他们发现泉涯村的洪灾事发地,乃是人力所为!
泉涯村背靠着大瀑布,风景很美,瀑布之下是一条很宽的河流。
水源终年不断。
为解决东极洲的用水问题,官府在此处修建了一个巨大的水库。
用以解决东极洲二百万人用水之需。
以前也发生过坝基被冲毁而发生水灾的情况,但坝基损毁没如今这般严重,是以灾情并没有能损害到百姓的生命安全。
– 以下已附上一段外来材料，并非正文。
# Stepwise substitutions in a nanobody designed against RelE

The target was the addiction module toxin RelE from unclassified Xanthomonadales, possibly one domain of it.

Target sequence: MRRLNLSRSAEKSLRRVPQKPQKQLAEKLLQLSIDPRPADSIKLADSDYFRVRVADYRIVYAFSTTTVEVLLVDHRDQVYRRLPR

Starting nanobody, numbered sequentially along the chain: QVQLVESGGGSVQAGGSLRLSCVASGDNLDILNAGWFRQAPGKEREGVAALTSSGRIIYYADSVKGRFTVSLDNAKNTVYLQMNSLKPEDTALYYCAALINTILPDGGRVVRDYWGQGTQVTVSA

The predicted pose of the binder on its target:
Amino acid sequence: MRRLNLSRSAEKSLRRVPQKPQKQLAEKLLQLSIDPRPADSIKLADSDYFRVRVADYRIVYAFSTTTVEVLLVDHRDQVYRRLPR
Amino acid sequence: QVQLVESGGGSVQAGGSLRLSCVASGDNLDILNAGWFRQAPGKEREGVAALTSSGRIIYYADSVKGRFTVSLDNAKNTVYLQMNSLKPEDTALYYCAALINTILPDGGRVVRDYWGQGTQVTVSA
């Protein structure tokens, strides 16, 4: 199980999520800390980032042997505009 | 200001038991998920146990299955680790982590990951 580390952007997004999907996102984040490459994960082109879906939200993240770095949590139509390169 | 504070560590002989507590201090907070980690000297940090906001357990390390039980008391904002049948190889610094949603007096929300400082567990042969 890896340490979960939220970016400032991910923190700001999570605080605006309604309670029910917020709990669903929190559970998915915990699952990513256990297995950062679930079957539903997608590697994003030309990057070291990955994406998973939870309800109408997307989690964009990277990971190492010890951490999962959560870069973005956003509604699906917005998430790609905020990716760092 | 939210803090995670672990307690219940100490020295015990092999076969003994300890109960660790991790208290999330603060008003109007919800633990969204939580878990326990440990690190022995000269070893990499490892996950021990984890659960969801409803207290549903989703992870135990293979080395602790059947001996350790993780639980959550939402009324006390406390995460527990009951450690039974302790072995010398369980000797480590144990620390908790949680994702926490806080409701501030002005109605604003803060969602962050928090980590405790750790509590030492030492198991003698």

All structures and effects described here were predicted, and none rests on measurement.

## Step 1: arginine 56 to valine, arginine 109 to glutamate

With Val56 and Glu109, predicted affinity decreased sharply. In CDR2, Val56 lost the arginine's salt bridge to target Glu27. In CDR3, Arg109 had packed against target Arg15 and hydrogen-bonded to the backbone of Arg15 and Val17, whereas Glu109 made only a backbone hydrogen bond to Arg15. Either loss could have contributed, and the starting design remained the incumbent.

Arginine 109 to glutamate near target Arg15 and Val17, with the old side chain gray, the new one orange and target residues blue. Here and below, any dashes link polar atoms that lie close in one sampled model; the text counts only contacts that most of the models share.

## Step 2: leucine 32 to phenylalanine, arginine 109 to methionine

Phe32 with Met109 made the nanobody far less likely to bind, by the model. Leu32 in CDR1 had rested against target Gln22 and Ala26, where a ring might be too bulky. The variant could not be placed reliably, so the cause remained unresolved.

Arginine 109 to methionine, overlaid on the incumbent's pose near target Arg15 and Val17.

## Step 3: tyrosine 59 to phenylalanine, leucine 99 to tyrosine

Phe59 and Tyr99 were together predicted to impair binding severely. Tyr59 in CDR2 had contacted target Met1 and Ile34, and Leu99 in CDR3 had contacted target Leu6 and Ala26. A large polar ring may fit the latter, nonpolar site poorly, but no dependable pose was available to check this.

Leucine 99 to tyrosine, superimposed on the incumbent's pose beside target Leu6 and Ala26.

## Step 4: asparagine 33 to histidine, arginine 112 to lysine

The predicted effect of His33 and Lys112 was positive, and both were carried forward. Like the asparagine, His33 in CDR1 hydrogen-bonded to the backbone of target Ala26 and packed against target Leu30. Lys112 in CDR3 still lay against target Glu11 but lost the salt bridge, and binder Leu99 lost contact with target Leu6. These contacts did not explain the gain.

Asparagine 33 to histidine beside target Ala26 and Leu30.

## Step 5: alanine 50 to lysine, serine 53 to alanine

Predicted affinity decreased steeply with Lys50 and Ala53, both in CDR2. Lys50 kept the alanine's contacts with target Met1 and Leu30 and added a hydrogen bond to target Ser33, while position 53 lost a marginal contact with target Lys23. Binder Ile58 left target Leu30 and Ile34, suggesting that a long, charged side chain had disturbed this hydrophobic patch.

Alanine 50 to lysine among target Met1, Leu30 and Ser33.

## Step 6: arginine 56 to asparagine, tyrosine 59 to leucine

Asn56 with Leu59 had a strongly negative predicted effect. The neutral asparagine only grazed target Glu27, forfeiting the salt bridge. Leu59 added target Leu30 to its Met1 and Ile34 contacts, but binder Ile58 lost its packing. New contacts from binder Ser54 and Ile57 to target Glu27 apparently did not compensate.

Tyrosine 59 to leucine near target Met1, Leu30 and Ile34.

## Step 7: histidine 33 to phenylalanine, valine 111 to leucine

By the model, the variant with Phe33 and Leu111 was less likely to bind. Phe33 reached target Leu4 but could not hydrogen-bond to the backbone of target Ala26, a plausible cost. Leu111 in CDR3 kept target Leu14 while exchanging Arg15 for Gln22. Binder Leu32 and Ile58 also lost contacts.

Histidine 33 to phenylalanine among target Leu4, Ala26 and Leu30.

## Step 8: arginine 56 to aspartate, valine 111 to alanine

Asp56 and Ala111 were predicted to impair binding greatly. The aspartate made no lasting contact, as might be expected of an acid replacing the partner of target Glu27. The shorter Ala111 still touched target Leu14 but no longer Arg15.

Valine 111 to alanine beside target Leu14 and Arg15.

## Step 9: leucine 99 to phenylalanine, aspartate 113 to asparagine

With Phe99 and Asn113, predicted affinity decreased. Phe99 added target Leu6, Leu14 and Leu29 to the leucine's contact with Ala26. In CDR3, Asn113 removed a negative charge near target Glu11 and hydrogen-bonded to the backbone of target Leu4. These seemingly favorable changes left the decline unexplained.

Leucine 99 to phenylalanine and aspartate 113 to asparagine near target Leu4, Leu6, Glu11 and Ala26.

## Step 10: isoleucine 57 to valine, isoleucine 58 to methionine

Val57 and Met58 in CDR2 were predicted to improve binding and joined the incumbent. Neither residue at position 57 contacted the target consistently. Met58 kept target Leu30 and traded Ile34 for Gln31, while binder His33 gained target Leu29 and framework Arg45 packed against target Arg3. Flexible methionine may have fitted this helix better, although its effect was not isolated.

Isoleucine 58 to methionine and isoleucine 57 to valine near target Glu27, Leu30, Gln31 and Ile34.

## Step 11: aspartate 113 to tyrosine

除夕前夕,东极洲连续几日倾盆大雨,基坝被损毁所有人都不会往人为方向去怀疑。
如今,魏驰等人搜寻言诔和张炎的下落,作为洪水始发之源的泉涯村定然是重中之重的搜寻目标。
人没找到,但是却找到了灾害发生的根源。
这就很值得怀疑,损毁基坝那么大的工程,不可能做到无声无息。
这偌大的府衙到底是谁主导了这场灾难?
失踪的言诔?还是幸存的通判杨束?
都是值得怀疑的对象。
魏驰把搜集来的线索,一一汇报给月璟听。
月璟坐在首位,听完魏驰的禀报,眸子微眯:“哦,人为?”
“本皇子记得这府衙似乎还有一位活着的通判?”
月珏第一天刚来的时候就接见过他,是以他记得。
“把人给本皇子带过来。”
第88章 气急败坏
景兰轩里一阵噼里啪啦。
林音恼怒的打砸着一切触手可及的东西,瓷的、玉的、金的、银的无一幸免。
她眼眶充血,就连装饰的帷幔都被她扯了个干净,“废物!”
“那么多人就折在月珏一个人手里,他们全都是吃干饭的吗?!”
地上跪着的黑衣人补充道,“还有一个不知来历的黑衣人。”
林音:……
她缓缓转身恶狠狠的瞪着他,“这么丢脸的事也好意思拿来说?大本营被人一锅端了还不知道是何人所为!”
“影月楼养的就是尔等这种废物吗?”
林音一张娇柔的脸蛋此刻气得面容扭曲,哪里还有半分雍容华贵。
岂料那名黑衣人闻言眉心微蹙,不赞成道:“属下并不属于影月楼,属下的主子只是夜离大人!”
他还没有排进影月楼的资格。
林音看着眼前之人愚笨的模样,气得胸口隐隐作痛。
夜离到底上哪找的这帮废物,形势一片大好,全给办砸了!
“三皇子呢?不是让你们的人到东极洲之后联络三皇子吗?有他在月珏身边,雲山为什么还会覆灭?!”
月珏上雲山剿匪这么大的事,月璟不可能不知道。
到底是哪里出了纰漏?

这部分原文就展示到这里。